### What to produce
What you return must be the lines of the data that hold the word "onto".

### Extracted data entries
-=-=-=-=-

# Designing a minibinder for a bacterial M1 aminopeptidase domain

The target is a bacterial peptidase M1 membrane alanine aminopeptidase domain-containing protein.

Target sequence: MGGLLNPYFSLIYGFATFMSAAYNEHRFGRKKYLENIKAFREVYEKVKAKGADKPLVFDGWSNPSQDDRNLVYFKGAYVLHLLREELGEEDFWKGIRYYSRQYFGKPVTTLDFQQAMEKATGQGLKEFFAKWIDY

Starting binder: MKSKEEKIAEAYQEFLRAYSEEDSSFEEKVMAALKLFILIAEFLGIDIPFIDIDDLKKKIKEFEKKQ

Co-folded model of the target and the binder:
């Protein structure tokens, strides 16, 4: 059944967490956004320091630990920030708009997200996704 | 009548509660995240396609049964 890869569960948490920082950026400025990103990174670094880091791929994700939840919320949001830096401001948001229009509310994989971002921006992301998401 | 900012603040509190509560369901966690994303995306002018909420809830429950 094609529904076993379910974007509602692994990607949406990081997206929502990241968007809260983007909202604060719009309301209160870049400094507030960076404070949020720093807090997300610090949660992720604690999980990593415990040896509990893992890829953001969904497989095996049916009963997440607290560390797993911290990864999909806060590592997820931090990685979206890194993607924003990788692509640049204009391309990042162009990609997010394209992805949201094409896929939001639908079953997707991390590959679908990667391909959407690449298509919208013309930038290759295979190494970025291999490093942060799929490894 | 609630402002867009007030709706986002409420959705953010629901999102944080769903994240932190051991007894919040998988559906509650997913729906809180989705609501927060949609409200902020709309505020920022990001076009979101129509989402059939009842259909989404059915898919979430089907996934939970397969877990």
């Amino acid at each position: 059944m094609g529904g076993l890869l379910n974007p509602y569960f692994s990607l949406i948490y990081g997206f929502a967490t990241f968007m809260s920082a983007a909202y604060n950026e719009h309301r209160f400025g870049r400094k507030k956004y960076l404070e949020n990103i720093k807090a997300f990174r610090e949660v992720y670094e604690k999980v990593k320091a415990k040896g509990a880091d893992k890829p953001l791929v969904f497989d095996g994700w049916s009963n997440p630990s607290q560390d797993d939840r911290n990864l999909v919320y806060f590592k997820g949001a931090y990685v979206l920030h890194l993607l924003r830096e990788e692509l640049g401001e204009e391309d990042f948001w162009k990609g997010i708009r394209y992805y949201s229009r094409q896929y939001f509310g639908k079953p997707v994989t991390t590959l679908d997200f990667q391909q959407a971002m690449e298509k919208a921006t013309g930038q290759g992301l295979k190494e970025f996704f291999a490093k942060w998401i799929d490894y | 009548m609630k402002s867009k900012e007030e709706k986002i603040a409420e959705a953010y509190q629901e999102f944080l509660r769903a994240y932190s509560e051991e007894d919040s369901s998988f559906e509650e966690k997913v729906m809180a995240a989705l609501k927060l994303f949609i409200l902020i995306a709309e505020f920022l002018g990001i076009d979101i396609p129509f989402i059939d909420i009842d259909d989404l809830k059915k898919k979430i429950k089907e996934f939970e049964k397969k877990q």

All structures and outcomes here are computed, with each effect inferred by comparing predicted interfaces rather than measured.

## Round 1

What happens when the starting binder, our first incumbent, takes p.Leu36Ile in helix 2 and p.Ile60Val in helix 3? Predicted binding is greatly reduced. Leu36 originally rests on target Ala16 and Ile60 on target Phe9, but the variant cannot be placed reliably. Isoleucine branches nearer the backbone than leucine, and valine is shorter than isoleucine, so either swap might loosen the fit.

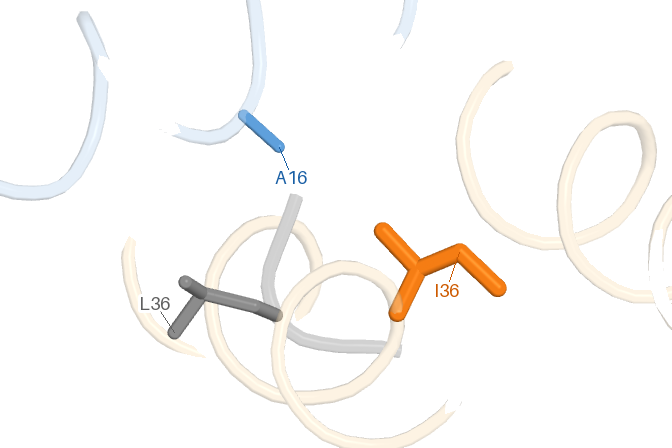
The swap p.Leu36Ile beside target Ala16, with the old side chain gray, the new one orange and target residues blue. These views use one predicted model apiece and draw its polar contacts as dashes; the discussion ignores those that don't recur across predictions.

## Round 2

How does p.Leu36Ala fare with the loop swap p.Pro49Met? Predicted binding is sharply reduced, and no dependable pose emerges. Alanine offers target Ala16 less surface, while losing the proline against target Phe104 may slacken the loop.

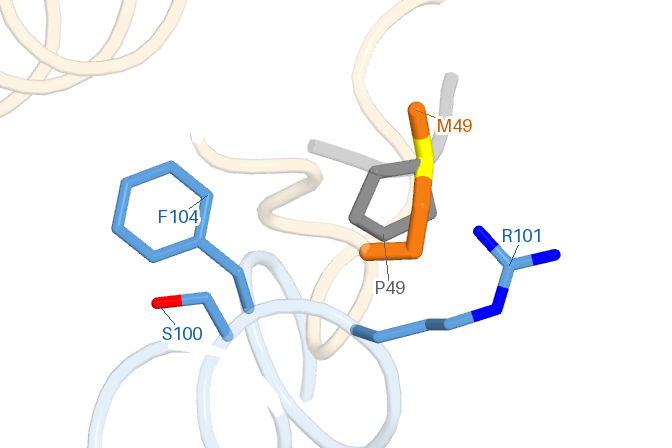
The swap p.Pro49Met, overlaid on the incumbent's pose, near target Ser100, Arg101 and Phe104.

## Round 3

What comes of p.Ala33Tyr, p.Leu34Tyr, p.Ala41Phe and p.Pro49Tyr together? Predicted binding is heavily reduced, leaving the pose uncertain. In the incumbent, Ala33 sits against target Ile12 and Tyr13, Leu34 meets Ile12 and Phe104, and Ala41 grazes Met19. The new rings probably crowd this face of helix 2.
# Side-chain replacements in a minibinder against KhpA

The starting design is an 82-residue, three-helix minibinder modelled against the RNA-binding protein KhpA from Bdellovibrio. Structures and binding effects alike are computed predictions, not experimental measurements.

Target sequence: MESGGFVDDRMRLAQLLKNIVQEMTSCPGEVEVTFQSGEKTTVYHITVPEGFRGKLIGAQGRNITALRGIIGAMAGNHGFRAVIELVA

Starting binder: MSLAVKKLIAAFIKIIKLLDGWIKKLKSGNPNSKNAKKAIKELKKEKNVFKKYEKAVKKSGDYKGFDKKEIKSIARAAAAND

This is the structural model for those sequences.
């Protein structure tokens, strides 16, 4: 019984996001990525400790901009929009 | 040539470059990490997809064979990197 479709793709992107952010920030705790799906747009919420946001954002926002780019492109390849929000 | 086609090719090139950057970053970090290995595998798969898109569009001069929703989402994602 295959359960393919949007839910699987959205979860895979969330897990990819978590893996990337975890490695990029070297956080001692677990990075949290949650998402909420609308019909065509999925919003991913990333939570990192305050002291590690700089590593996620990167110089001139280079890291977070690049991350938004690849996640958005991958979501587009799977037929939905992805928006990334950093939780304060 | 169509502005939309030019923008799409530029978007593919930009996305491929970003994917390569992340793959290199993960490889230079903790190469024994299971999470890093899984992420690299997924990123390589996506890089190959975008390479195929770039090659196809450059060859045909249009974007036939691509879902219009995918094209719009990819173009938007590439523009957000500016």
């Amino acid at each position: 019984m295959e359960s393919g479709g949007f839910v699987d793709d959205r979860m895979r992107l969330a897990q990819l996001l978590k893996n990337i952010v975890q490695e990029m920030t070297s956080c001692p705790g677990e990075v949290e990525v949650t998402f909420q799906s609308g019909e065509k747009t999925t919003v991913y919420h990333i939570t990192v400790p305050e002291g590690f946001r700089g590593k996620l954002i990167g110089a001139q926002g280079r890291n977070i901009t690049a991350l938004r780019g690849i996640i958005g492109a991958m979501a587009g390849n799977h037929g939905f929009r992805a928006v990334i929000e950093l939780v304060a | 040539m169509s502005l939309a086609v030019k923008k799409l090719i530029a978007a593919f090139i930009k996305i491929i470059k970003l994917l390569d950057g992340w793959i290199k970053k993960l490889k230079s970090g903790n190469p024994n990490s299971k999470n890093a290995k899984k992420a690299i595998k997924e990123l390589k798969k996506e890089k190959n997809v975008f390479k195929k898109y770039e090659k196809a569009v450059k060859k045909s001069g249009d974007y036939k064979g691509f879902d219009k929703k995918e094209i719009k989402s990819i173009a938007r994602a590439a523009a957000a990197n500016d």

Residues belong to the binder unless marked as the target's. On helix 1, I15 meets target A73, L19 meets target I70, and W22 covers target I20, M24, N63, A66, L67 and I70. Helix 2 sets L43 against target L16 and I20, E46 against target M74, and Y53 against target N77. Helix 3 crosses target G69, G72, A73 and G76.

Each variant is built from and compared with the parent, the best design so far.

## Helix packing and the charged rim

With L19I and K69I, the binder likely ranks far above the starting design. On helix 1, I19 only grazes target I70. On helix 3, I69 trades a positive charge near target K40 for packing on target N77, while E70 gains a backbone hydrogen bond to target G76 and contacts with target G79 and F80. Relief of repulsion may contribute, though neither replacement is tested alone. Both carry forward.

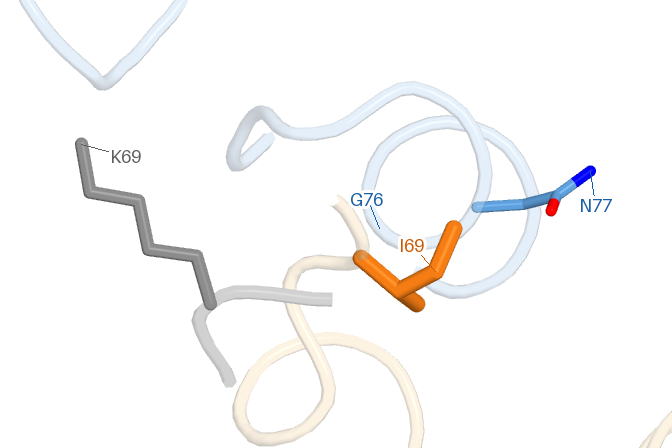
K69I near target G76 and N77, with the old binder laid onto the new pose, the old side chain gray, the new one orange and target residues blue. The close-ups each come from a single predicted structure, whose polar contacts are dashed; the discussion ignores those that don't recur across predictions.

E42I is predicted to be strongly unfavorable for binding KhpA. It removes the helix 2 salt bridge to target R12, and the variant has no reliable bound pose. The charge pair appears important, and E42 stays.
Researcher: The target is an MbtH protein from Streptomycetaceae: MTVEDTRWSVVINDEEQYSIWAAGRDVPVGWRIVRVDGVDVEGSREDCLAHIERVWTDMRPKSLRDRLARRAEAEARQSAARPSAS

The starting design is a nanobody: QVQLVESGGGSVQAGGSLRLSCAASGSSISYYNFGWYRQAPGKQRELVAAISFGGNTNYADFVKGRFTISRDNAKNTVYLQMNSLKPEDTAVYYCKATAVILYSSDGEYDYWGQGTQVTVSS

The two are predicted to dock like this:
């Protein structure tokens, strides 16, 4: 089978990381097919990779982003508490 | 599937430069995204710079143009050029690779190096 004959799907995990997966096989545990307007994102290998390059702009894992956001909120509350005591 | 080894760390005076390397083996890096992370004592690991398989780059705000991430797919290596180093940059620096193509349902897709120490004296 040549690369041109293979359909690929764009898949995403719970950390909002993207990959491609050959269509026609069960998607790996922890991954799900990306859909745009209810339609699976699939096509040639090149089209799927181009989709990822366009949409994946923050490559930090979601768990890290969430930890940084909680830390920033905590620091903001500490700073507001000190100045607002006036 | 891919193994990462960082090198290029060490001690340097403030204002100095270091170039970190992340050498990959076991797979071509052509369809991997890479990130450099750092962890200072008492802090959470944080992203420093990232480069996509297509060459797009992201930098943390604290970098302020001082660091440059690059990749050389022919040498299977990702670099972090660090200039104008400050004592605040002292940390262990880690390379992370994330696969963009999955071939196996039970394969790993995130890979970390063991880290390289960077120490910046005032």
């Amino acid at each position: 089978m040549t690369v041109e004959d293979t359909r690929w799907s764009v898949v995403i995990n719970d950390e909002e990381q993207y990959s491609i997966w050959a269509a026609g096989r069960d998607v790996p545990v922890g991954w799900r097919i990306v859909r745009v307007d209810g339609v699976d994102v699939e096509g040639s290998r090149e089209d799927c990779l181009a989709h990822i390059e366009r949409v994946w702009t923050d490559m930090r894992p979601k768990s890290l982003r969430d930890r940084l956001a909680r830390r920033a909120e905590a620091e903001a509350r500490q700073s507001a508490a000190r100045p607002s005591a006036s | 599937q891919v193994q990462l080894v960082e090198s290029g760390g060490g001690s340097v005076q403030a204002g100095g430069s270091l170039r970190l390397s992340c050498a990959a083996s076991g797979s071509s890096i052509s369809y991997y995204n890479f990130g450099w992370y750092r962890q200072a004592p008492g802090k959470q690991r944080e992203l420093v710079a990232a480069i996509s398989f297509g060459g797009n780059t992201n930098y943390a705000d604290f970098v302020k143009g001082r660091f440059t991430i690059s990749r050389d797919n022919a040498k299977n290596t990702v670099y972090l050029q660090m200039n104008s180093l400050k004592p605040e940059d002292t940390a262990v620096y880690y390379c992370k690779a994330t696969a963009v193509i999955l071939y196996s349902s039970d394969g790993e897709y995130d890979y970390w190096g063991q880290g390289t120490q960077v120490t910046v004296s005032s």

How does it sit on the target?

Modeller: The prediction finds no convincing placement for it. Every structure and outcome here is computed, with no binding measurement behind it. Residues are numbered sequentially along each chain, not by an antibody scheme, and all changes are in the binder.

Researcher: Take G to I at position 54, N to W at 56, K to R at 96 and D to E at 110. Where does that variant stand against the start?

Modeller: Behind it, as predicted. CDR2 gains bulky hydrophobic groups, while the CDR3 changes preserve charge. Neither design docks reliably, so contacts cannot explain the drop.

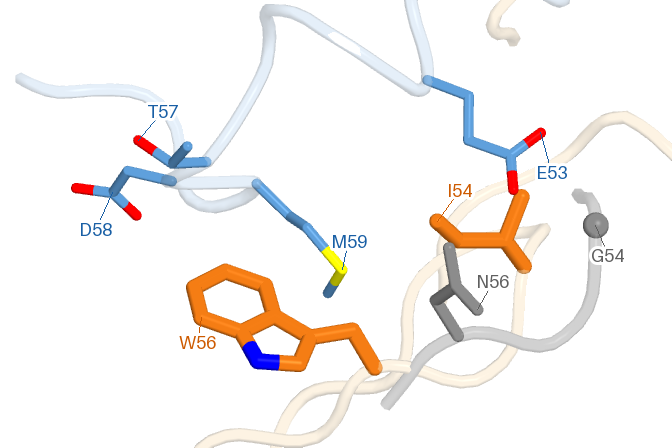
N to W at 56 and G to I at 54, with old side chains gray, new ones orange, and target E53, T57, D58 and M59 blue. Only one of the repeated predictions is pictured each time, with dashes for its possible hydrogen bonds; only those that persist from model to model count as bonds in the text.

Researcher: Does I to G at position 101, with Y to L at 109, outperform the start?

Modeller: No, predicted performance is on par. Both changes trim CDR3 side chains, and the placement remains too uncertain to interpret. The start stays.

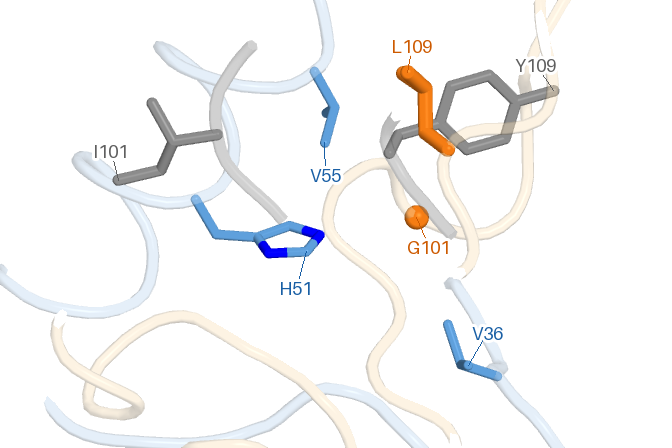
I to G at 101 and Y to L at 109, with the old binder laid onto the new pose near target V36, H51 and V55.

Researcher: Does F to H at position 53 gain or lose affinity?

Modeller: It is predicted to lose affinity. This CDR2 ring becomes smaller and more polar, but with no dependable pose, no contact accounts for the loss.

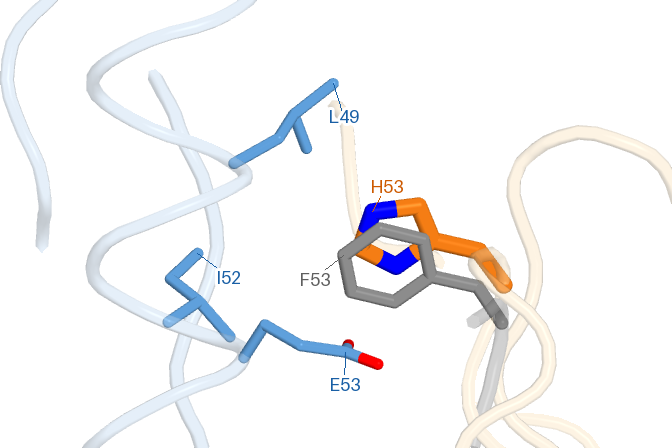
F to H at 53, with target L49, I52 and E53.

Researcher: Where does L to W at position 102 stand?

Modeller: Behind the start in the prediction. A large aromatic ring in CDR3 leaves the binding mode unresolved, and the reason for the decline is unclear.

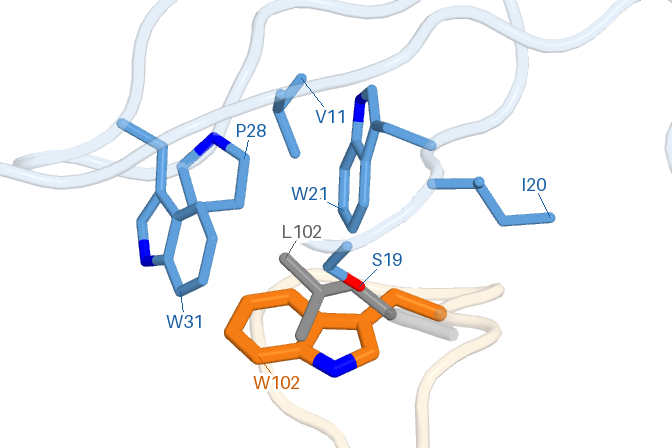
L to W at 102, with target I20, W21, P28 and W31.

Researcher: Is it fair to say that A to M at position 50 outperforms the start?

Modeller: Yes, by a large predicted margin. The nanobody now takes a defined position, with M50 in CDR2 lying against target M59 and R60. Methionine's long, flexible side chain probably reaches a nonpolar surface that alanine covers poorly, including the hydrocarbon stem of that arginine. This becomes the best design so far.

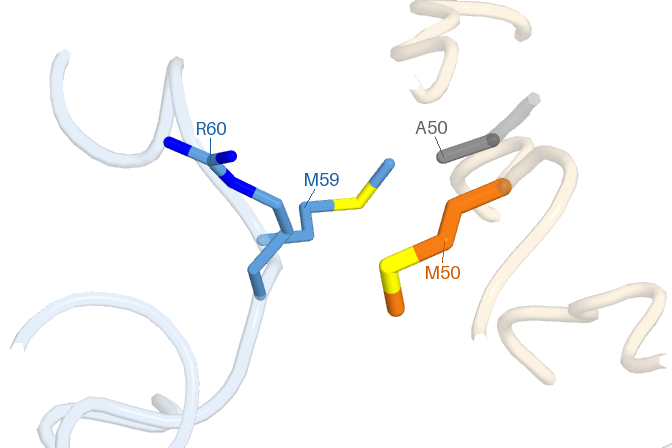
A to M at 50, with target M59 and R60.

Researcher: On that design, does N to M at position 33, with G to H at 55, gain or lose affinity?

-=-=-=-=-

### Task solution
K69I near target G76 and N77, with the old binder laid onto the new pose, the old side chain gray, the new one orange and target residues blue. The close-ups each come from a single predicted structure, whose polar contacts are dashed; the discussion ignores those that don't recur across predictions.
I to G at 101 and Y to L at 109, with the old binder laid onto the new pose near target V36, H51 and V55.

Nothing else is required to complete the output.